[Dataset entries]
- - - - -

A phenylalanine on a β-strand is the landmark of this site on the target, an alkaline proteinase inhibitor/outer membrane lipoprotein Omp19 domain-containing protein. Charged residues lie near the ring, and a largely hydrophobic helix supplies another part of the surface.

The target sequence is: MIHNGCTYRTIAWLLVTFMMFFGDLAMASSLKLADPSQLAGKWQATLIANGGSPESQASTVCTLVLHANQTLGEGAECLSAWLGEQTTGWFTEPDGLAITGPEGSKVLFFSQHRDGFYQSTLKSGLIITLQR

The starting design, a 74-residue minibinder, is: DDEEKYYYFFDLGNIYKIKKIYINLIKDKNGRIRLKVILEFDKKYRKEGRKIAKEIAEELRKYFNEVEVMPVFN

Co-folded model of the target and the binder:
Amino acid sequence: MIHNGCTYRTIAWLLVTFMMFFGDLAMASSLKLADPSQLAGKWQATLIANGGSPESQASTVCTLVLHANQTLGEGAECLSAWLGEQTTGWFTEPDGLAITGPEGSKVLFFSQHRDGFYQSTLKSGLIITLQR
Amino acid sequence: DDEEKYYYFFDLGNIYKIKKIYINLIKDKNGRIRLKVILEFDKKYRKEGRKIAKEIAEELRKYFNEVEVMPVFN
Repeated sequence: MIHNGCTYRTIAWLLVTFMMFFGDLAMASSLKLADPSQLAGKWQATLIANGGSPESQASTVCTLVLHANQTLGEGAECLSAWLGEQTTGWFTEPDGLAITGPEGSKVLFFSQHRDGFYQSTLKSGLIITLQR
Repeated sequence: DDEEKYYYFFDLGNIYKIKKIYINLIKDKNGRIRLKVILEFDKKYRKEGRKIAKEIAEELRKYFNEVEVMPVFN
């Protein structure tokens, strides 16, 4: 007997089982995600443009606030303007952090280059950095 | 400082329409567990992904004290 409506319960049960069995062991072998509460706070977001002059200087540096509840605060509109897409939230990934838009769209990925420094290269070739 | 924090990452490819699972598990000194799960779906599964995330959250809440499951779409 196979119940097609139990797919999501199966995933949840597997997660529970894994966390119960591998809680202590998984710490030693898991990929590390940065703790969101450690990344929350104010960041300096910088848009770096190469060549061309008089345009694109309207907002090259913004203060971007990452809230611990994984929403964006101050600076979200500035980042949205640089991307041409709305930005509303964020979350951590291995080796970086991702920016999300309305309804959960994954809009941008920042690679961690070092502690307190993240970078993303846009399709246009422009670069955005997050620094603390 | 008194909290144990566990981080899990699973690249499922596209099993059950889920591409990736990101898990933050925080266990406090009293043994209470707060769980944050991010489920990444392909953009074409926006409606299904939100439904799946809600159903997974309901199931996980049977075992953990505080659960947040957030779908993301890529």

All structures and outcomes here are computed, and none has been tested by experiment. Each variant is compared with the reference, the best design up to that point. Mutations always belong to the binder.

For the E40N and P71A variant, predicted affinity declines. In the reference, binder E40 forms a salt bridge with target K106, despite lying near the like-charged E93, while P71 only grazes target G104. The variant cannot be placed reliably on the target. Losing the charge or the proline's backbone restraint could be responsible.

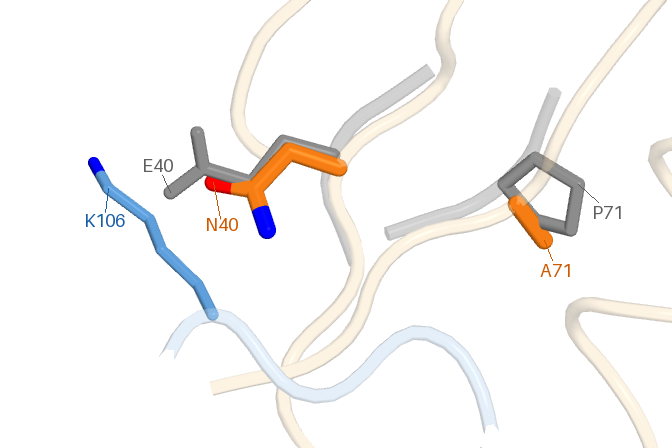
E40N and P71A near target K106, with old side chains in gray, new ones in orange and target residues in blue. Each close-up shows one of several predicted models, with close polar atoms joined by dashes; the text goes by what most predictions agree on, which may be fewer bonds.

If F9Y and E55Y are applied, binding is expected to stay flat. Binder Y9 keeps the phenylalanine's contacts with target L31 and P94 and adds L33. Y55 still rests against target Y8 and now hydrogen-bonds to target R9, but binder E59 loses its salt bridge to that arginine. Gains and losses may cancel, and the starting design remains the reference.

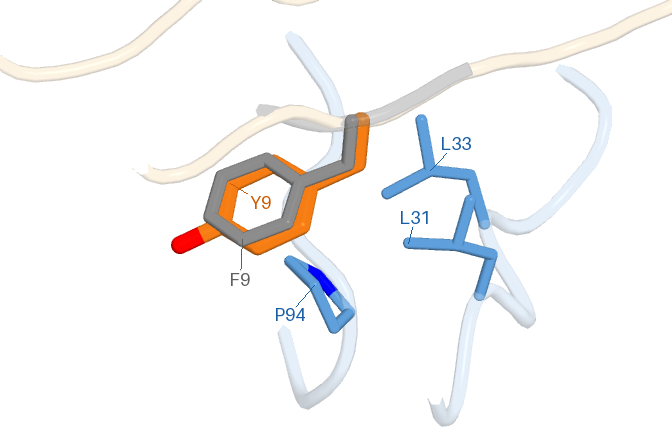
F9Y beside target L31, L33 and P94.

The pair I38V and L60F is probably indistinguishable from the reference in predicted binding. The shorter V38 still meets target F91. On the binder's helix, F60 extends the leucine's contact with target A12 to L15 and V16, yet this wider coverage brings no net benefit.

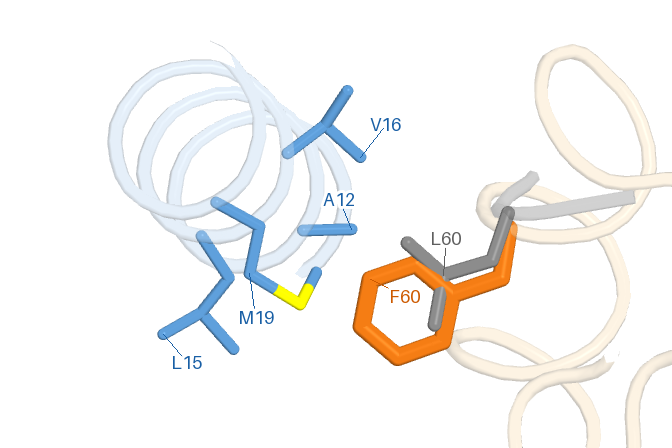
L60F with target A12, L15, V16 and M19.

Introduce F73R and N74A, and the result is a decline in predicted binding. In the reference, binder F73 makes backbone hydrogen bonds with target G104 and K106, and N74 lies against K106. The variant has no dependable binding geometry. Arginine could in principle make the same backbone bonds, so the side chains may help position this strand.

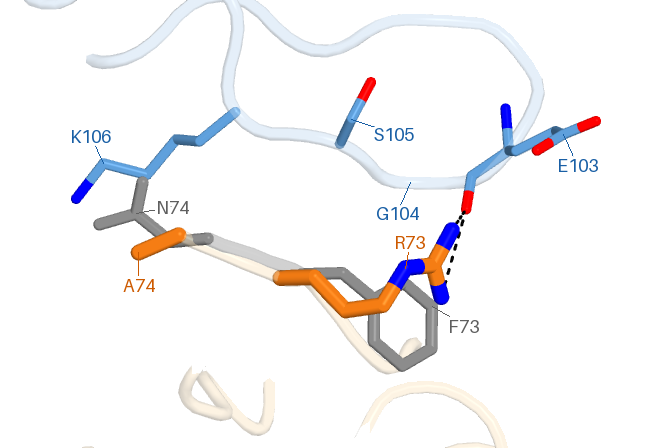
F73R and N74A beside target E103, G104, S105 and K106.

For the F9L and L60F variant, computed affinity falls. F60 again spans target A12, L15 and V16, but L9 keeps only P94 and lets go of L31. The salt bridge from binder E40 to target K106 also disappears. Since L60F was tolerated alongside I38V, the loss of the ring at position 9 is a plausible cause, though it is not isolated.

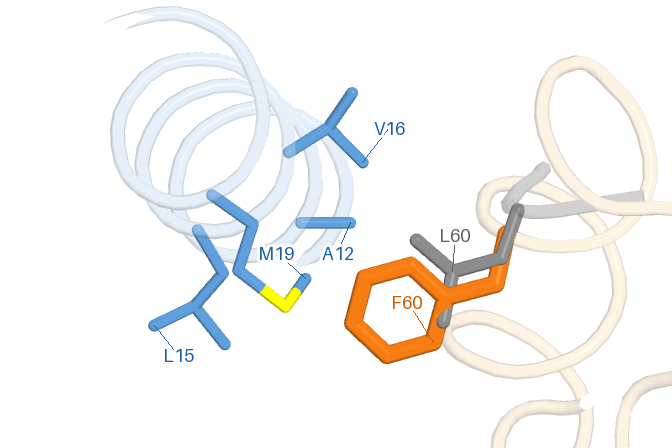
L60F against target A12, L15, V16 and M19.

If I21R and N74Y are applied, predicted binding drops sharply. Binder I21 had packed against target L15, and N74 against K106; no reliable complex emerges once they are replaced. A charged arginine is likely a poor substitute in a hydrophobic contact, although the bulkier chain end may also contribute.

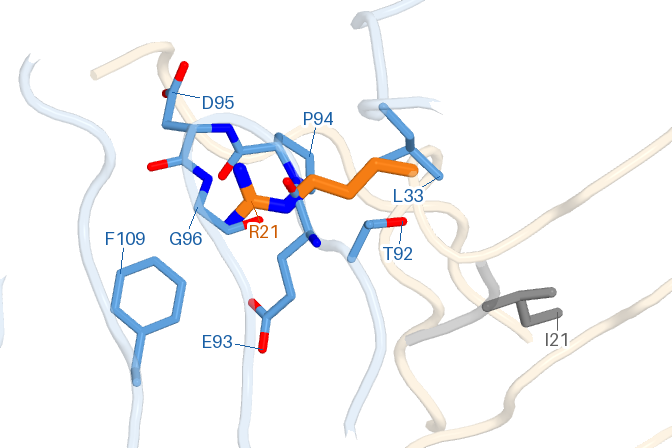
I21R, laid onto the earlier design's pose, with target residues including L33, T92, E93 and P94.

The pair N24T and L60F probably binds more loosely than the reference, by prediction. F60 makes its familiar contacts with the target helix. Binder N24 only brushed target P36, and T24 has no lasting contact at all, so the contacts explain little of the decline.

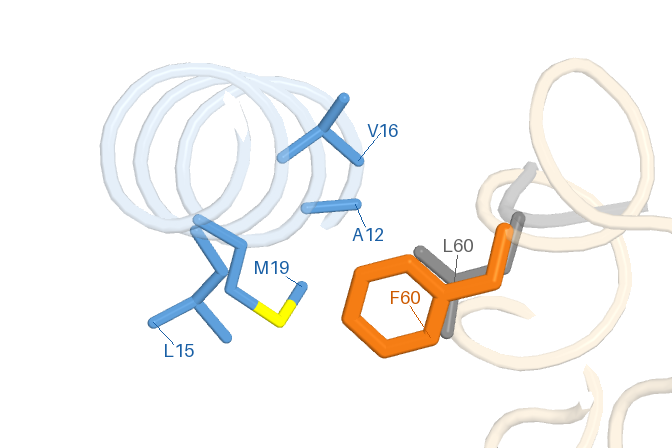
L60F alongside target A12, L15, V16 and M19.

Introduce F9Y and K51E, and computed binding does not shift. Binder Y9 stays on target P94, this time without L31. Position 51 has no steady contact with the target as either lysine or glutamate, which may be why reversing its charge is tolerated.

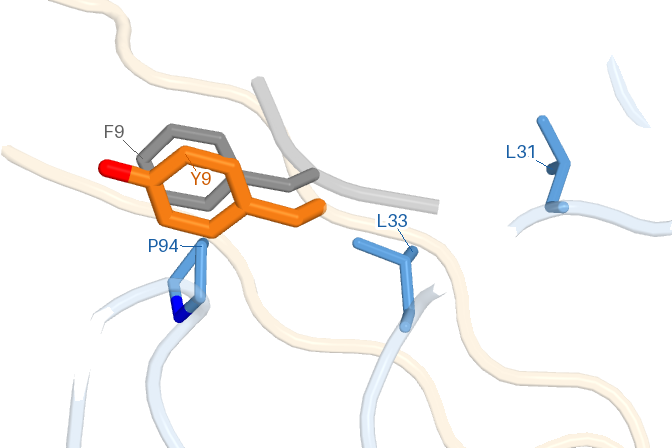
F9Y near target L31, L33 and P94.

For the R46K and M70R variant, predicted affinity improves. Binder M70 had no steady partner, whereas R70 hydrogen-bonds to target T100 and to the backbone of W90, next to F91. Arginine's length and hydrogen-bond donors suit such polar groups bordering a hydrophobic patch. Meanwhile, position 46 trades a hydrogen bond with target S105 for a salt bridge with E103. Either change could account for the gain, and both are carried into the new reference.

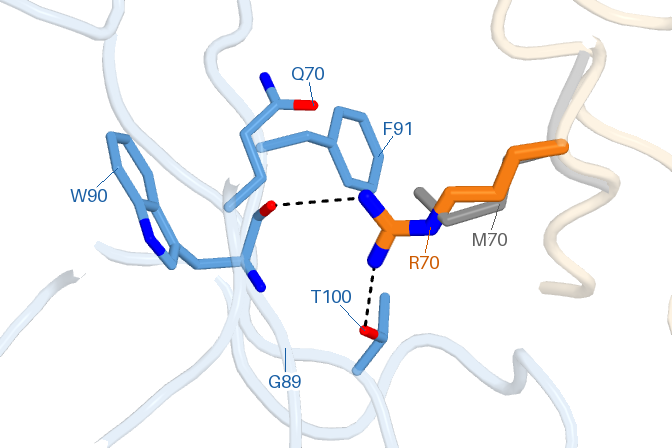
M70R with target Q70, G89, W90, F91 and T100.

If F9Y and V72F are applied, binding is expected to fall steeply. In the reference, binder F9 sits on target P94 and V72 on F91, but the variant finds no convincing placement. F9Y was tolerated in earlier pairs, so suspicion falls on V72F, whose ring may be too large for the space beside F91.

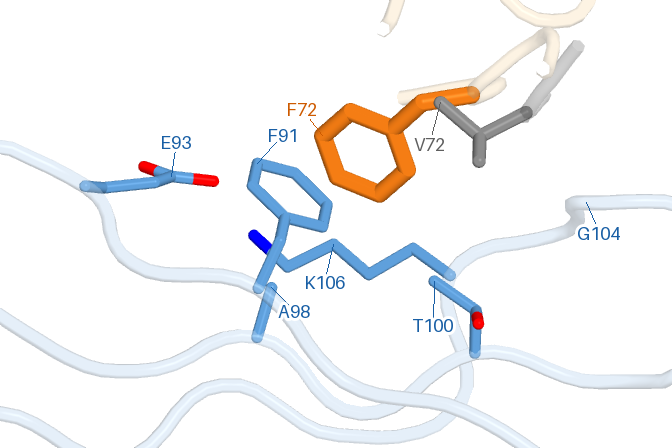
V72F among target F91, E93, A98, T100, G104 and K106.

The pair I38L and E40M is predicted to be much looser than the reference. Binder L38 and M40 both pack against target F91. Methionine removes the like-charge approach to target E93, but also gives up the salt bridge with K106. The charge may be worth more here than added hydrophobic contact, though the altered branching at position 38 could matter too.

- - - - -

[Problem requirements]
Tally the lines above that include "DDEEKYYYFFDLGNIYKIKKIYINLIKDKNGRIRLKVILEFDKKYRKEGRKIAKEIAEELRKYFNEVEVMPVFN"; give only the tally.

[Answer section]
3